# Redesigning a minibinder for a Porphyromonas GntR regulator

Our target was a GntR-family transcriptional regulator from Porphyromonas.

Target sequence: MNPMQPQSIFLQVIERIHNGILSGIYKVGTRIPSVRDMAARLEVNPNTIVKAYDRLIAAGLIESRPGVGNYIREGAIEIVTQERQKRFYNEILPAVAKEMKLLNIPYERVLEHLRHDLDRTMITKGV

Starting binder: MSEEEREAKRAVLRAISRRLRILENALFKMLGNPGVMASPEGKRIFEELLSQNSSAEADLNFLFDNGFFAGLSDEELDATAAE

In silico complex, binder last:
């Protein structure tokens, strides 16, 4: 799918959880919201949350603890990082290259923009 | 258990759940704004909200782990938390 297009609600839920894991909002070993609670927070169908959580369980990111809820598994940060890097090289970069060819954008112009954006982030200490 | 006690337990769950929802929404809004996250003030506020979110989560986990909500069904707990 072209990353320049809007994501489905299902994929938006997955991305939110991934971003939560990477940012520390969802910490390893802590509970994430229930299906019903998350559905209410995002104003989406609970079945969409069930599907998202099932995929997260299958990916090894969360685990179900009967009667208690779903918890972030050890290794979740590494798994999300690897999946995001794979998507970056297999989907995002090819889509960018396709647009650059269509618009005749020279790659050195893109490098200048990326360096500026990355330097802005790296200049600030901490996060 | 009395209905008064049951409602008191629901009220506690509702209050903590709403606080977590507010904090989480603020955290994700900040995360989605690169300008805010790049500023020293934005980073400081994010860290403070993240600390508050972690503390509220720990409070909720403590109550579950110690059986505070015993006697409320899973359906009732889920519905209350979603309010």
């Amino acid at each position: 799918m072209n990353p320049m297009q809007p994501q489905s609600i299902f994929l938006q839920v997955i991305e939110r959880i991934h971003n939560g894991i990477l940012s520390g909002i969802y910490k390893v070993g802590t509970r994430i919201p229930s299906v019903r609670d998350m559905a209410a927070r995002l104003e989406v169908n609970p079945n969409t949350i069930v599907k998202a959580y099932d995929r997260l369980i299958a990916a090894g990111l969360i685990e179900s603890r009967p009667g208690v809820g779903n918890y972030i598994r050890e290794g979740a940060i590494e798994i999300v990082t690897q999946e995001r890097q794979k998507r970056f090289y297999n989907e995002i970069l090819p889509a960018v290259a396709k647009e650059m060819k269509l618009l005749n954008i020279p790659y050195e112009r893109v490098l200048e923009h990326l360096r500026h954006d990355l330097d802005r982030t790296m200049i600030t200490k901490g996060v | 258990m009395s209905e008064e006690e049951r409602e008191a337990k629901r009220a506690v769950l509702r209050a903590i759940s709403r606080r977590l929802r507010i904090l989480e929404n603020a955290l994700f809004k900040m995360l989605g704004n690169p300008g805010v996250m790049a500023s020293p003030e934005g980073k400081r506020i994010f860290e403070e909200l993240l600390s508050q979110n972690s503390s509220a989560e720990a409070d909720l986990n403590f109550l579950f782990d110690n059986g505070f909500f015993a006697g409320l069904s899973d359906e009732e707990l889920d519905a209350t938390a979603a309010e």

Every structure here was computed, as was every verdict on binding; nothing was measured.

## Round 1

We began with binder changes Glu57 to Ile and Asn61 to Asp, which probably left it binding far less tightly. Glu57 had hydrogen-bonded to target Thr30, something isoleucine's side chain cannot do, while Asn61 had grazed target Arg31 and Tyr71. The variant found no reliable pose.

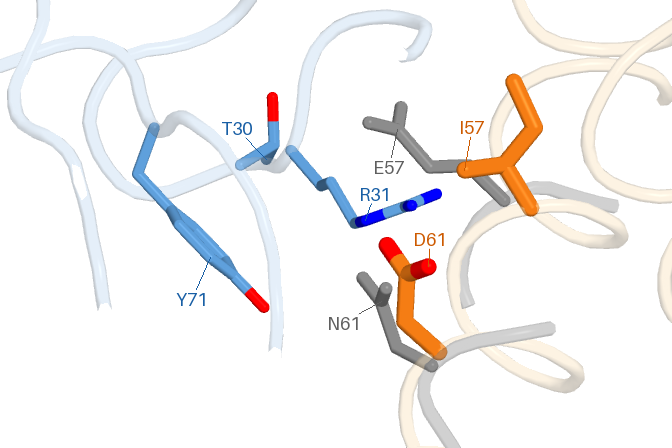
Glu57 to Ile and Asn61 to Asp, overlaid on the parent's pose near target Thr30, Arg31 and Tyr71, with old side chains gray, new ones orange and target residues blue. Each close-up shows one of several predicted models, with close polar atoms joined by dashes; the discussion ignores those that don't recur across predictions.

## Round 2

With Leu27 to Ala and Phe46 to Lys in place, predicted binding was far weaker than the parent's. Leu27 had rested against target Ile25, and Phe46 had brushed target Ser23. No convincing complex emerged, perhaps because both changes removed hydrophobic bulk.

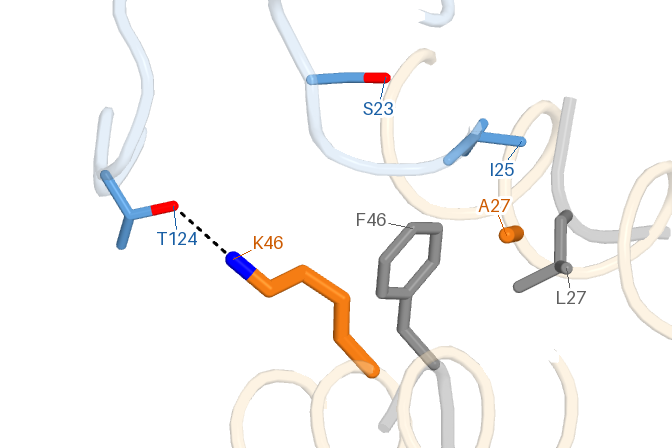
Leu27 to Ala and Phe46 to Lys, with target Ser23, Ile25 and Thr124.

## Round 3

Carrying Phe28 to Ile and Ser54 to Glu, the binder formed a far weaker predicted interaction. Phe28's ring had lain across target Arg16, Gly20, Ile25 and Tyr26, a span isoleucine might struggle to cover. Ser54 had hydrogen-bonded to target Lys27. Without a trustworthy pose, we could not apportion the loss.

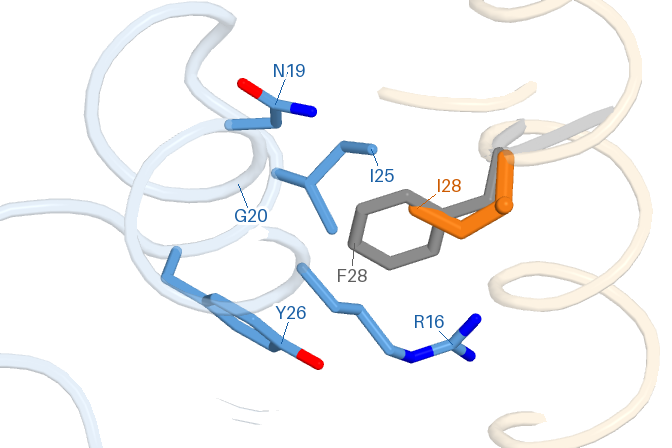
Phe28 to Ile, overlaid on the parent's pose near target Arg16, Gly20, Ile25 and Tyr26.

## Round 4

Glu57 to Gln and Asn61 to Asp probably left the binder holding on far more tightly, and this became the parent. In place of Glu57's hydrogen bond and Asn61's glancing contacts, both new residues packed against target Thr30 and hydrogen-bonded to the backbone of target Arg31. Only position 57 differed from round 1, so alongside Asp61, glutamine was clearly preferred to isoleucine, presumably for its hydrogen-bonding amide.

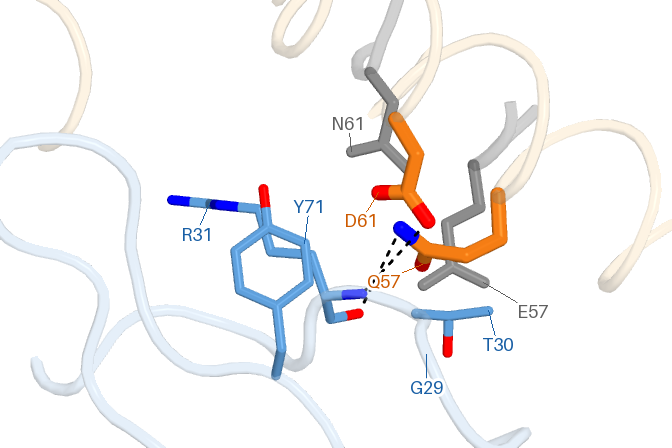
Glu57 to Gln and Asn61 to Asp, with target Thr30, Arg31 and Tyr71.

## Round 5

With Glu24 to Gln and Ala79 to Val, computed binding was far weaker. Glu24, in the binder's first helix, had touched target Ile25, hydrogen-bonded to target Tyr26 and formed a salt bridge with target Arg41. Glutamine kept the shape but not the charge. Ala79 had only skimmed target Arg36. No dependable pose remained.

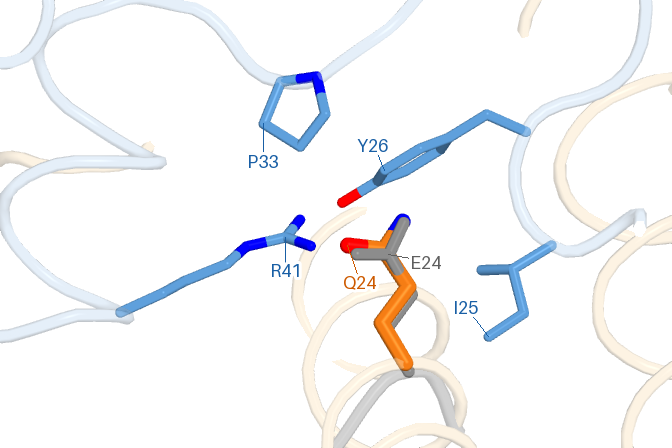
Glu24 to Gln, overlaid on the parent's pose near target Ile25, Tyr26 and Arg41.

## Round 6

= = =

_Your task:_ Take each line from the preceding material that contains "left" and copy it.

_Answer to this problem:_
We began with binder changes Glu57 to Ile and Asn61 to Asp, which probably left it binding far less tightly. Glu57 had hydrogen-bonded to target Thr30, something isoleucine's side chain cannot do, while Asn61 had grazed target Arg31 and Tyr71. The variant found no reliable pose.
Glu57 to Gln and Asn61 to Asp probably left the binder holding on far more tightly, and this became the parent. In place of Glu57's hydrogen bond and Asn61's glancing contacts, both new residues packed against target Thr30 and hydrogen-bonded to the backbone of target Arg31. Only position 57 differed from round 1, so alongside Asp61, glutamine was clearly preferred to isoleucine, presumably for its hydrogen-bonding amide.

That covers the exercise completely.